Por otro lado, Putin ha articulado un conjunto de ideas conservadoras que lo presentan como arquetipo para los populistas de extrema derecha. Entre las mismas se encuentran sus críticas al relativismo moral, a los excesos en la tolerancia de la diversidad, a la negación de las identidades y los valores tradicionales, a la aceptación de los matrimonios y las relaciones homosexuales. De acuerdo a Franklin Foer: “Los populistas de extrema derecha del mundo –desde Rodrigo Duterte en Filipinas, hasta Nigel Farage en Gran Bretaña, pasando por Donald Trump en Estados Unidos- se refieren a Putin como a un héroe” (“Its Putin World”, The Atlantic, March 2017).

¿Pero resulta sincero este ideario de Putin?

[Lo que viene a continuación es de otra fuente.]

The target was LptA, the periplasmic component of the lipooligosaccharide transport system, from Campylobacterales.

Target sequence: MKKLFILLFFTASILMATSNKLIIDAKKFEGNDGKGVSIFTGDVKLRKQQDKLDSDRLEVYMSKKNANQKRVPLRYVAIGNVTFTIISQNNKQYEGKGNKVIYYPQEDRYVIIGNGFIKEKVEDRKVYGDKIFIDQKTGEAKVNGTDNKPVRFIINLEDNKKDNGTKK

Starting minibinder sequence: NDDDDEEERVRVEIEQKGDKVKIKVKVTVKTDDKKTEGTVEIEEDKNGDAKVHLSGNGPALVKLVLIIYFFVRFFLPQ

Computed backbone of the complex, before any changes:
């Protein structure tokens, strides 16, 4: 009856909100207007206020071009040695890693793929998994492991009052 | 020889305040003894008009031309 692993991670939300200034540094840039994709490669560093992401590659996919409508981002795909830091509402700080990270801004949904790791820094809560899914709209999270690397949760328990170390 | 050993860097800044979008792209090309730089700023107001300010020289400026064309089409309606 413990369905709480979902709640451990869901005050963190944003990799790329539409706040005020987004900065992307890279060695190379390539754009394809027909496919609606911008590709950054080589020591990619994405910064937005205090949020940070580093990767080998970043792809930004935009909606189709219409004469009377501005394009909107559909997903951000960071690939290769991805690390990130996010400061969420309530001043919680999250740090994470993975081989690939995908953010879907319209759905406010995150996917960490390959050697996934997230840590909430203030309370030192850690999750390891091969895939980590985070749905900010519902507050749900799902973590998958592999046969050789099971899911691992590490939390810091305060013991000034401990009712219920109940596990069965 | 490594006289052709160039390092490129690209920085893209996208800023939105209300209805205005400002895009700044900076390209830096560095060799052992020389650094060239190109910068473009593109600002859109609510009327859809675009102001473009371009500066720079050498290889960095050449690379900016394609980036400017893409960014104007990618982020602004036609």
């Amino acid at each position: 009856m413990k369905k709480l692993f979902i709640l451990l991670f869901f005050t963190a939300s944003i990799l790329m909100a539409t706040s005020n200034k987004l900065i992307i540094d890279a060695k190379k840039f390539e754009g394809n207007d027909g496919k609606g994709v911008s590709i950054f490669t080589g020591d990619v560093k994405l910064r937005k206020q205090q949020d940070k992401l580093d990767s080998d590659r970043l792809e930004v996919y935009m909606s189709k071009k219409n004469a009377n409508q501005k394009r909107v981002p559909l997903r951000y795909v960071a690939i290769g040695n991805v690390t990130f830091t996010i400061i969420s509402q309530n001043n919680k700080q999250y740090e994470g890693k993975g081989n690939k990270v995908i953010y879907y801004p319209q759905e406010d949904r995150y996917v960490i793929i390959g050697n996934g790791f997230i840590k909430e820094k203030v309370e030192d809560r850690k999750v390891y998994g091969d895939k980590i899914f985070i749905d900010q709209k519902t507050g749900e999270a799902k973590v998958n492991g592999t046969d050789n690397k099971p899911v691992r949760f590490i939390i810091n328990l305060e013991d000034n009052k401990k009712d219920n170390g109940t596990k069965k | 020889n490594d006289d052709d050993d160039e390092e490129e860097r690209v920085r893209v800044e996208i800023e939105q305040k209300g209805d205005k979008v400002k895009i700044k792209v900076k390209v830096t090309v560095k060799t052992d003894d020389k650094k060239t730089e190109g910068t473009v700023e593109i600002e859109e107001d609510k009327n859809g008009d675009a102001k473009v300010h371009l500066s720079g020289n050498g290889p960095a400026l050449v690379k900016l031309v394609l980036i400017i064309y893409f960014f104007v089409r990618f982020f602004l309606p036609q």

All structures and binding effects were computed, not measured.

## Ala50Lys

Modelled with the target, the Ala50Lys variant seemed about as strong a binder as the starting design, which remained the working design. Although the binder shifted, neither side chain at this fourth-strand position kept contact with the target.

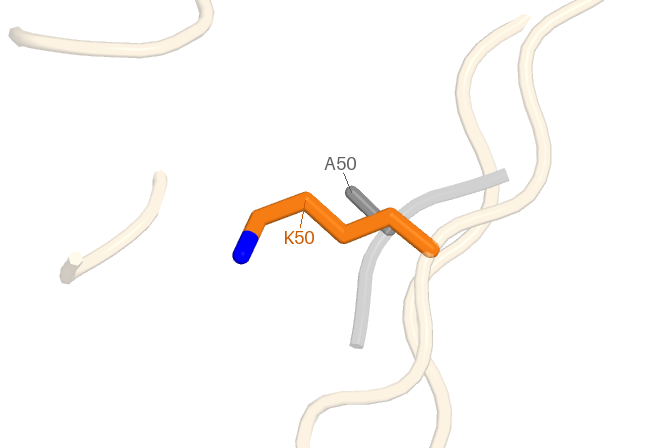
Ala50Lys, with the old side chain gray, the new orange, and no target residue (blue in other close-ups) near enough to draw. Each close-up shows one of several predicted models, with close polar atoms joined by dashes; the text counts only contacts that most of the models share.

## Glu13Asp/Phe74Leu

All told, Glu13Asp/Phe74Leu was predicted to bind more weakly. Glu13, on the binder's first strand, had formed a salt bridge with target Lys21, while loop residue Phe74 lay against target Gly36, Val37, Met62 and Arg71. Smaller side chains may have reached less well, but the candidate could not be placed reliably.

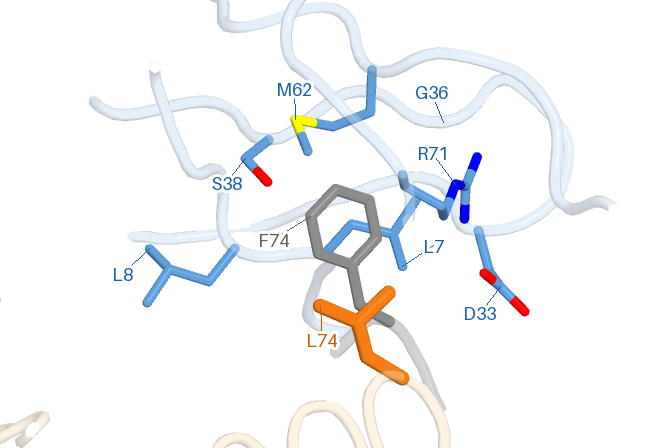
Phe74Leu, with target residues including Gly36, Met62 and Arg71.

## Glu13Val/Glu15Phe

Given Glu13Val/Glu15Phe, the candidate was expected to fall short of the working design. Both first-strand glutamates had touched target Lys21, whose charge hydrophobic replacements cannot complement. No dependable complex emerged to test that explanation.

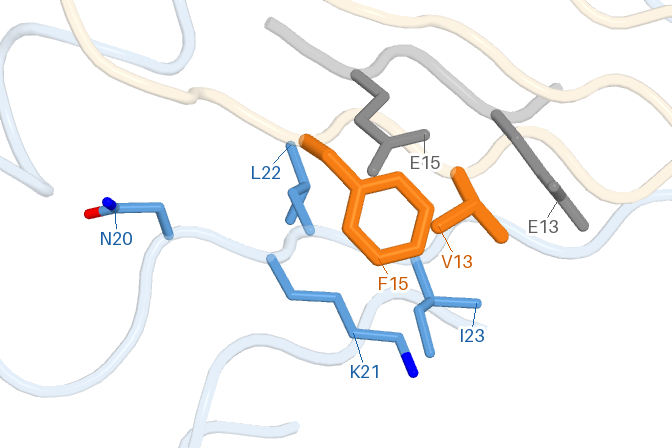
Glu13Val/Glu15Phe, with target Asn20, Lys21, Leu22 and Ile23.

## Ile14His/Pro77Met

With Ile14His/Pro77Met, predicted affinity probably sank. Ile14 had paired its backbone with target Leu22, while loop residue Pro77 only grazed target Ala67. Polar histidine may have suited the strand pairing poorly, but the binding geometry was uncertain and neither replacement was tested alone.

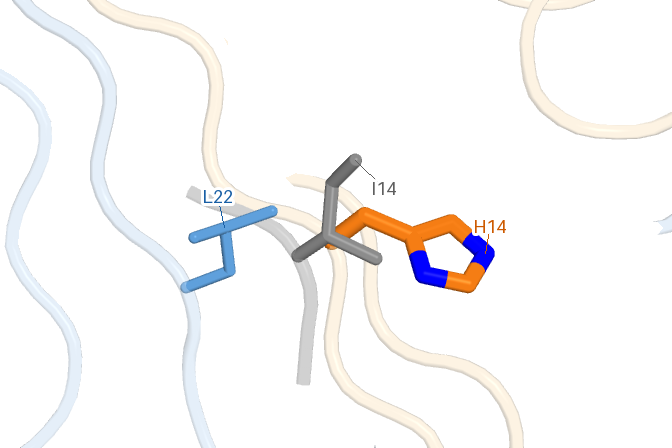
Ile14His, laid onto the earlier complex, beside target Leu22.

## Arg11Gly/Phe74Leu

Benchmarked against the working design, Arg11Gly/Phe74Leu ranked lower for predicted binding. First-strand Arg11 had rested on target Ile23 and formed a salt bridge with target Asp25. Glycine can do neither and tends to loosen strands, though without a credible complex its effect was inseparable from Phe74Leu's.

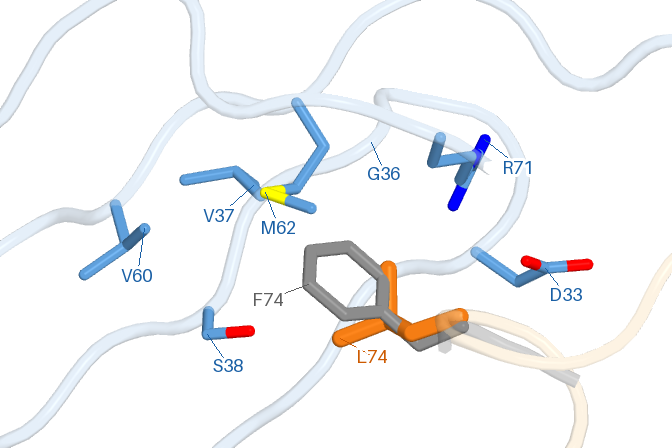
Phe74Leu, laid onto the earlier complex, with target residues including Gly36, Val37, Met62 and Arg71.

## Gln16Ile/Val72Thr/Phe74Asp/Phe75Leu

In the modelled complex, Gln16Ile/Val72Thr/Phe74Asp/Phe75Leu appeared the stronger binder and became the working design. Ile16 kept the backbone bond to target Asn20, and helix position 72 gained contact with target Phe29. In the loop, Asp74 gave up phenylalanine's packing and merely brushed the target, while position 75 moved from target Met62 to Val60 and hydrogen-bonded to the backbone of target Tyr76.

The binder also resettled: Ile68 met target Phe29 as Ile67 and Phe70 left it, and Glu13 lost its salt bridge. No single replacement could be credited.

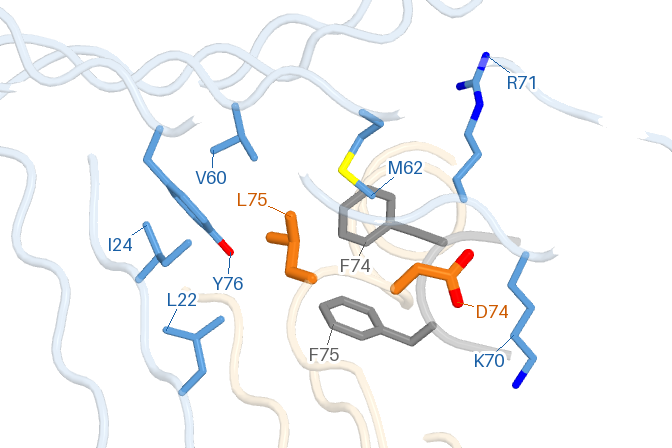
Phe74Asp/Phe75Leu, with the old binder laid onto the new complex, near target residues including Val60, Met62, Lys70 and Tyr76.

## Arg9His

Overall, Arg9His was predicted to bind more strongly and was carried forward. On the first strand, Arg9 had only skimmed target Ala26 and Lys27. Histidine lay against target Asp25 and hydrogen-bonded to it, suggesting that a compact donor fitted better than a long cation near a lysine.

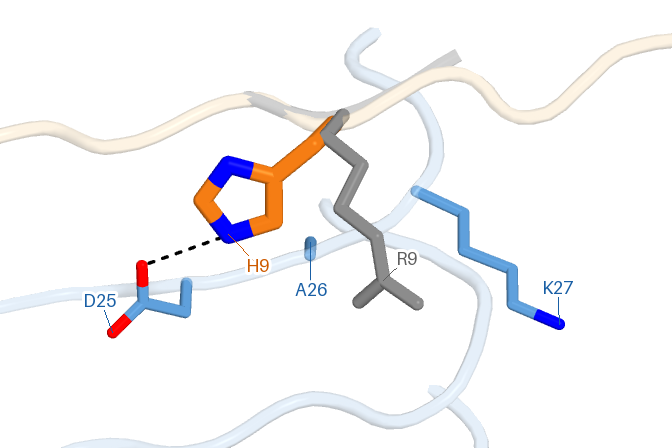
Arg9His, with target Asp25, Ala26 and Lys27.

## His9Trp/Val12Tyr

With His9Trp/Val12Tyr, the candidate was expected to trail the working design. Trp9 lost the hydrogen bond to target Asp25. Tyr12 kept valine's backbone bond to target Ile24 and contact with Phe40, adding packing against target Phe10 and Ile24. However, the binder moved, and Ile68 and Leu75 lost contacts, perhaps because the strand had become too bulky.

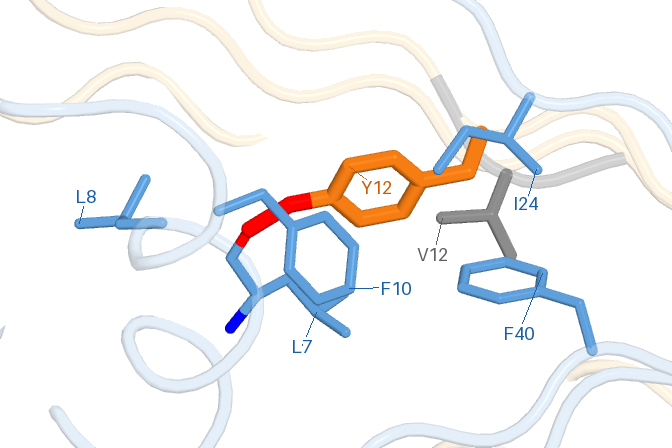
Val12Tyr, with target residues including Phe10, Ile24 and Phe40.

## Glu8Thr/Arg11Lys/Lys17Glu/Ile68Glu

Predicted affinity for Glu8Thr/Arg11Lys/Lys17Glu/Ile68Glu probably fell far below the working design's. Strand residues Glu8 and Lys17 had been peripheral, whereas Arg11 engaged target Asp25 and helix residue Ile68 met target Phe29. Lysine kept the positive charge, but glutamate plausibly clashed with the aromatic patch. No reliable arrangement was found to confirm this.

De nuevo, en palabras de Foer: “Luego de la crisis económica global del 2008, el populismo comenzó a hacerse sentir en Europa. Putin y sus estrategas percibieron que ello podía ser el comienzo de una disrupción mayor, susceptible de complicarle la vida a sus rivales geoestratégicos… Con las masas a punto de irrupción, el Presidente ruso se dio cuenta que se le abría una gran oportunidad. El podía presentarse como el nuevo líder del conservatismo” (ya citado).

Pero en adición a su admiración por Putin, los populistas de extrema derecha lo ven como un aliado natural en función de un conjunto de consideraciones más amplias. Tal como lo expresa Ronal Brownstein: “Para el populismo nacionalista y conservador tanto de Estados Unidos como de Europa, las prioridades internacionales de Putin lo convierten en un aliado. Entre éstas se encuentran la resistencia a la radicalización islámica, el fin de la integración económica global, la lucha contra la secularización de valores… Los partidos populistas europeos comparten prioridades comunes con Putin en áreas tales como la restricción de la inmigración, la desarticulación de la globalización económica y política (lo que entraña la renuncia a la Unión Europea y, para algunos también, la salida de la OTAN), medidas más duras contra el radicalismo islámico y una clara oposición al liberalismo cultural y la secularización. En todos estos frentes, Putin es un aliado” (“Putin and the Populists”, The Atlantic, January 6, 2017).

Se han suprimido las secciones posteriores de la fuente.